*** Available records Section Begins ***

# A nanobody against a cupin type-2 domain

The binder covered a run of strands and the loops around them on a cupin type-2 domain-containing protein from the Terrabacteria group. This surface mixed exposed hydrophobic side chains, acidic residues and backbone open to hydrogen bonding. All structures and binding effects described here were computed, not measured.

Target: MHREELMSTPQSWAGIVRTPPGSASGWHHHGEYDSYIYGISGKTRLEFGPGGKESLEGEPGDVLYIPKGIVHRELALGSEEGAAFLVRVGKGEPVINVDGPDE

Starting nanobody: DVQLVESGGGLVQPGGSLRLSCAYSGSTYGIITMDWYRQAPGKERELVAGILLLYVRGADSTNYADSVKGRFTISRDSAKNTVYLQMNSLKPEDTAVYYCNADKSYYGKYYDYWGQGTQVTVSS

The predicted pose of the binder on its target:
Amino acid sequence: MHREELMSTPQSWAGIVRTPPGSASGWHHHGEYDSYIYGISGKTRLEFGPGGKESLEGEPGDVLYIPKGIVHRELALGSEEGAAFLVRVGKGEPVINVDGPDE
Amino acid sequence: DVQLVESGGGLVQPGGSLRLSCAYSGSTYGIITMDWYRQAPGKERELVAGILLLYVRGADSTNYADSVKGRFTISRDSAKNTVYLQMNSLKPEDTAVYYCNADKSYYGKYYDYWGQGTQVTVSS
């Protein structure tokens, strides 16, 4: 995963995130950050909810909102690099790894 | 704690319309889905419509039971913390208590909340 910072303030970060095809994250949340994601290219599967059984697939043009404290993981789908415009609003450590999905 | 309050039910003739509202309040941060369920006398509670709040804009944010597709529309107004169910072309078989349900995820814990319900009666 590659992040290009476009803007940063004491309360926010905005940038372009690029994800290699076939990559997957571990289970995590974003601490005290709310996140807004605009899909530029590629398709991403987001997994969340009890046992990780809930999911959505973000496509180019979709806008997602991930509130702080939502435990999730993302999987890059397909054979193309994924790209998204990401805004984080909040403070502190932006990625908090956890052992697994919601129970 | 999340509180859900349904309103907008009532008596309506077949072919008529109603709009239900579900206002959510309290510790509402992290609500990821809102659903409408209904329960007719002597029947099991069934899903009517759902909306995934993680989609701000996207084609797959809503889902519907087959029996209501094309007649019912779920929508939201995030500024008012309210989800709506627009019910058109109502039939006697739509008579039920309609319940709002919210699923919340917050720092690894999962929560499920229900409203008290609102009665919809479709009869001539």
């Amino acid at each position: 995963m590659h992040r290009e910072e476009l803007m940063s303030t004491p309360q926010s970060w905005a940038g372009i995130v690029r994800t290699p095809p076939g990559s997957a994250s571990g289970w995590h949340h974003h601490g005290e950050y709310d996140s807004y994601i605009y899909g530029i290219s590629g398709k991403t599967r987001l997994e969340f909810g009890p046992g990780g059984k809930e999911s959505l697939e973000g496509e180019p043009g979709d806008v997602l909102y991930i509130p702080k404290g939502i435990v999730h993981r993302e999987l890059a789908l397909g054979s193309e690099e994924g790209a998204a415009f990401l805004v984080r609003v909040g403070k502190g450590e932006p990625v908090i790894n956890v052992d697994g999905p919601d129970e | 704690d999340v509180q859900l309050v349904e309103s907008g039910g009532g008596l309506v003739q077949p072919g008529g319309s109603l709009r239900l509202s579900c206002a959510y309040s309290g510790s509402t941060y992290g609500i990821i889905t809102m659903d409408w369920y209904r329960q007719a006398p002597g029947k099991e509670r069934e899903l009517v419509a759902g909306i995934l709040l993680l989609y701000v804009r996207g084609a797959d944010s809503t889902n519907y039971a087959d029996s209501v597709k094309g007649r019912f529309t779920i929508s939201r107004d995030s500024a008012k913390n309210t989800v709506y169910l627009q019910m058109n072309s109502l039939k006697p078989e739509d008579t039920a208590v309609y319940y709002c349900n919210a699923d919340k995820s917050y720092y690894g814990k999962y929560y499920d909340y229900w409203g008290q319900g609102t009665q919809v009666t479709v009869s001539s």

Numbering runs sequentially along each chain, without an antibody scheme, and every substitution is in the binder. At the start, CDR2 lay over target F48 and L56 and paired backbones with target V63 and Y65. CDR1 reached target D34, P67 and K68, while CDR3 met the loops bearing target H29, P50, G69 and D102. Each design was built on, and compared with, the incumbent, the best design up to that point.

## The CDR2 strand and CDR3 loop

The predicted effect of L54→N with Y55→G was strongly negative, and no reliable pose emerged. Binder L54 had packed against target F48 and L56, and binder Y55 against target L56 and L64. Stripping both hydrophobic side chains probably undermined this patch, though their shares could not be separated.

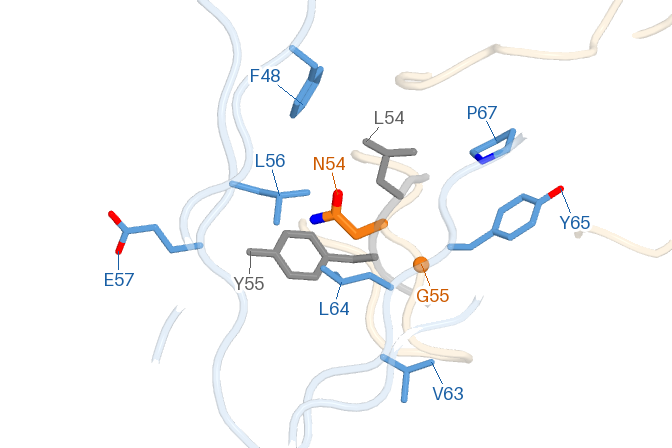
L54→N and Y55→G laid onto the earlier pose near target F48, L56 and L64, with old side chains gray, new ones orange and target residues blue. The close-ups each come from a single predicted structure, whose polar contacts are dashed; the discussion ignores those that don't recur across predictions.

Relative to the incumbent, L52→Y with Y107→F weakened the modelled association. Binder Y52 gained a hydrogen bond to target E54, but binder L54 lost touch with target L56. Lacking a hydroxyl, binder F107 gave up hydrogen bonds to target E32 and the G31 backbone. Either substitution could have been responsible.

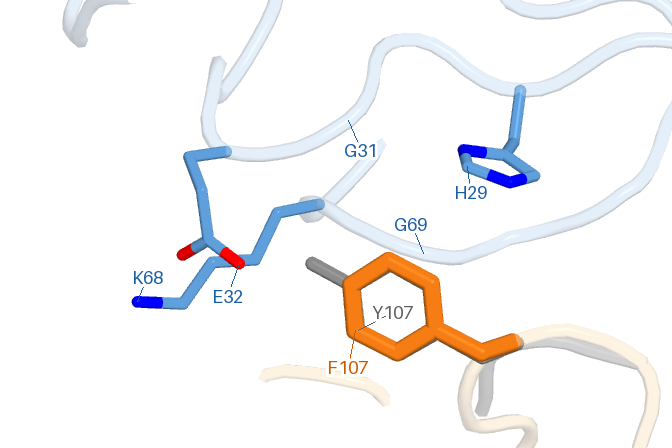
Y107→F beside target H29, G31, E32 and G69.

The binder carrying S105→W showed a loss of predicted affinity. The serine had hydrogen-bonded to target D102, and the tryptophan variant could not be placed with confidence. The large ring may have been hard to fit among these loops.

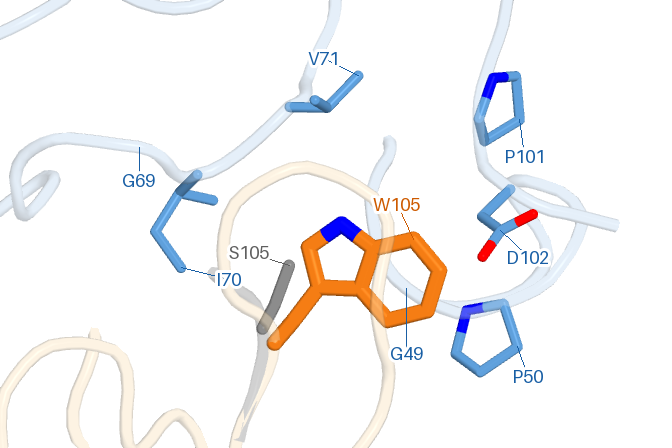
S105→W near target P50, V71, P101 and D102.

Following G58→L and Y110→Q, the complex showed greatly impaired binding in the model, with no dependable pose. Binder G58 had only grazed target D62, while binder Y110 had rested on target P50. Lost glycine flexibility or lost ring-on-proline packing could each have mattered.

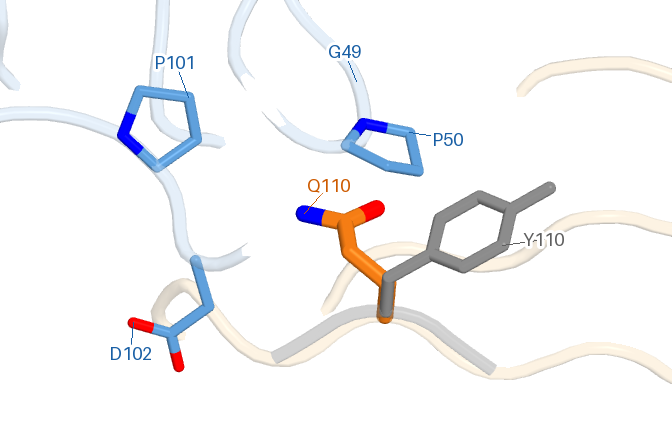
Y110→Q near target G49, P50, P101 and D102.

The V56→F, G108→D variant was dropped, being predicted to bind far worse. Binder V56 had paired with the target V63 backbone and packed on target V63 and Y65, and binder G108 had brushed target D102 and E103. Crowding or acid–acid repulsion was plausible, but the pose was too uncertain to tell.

*** Available records Section Ends ***

◆ **Exercise prompt**: Your reply should be only the count of lines in the entries above that contain the word "MHREELMSTPQSWAGIVRTPPGSASGWHHHGEYDSYIYGISGKTRLEFGPGGKESLEGEPGDVLYIPKGIVHRELALGSEEGAAFLVRVGKGEPVINVDGPDE".

◆ **The completed task**: 2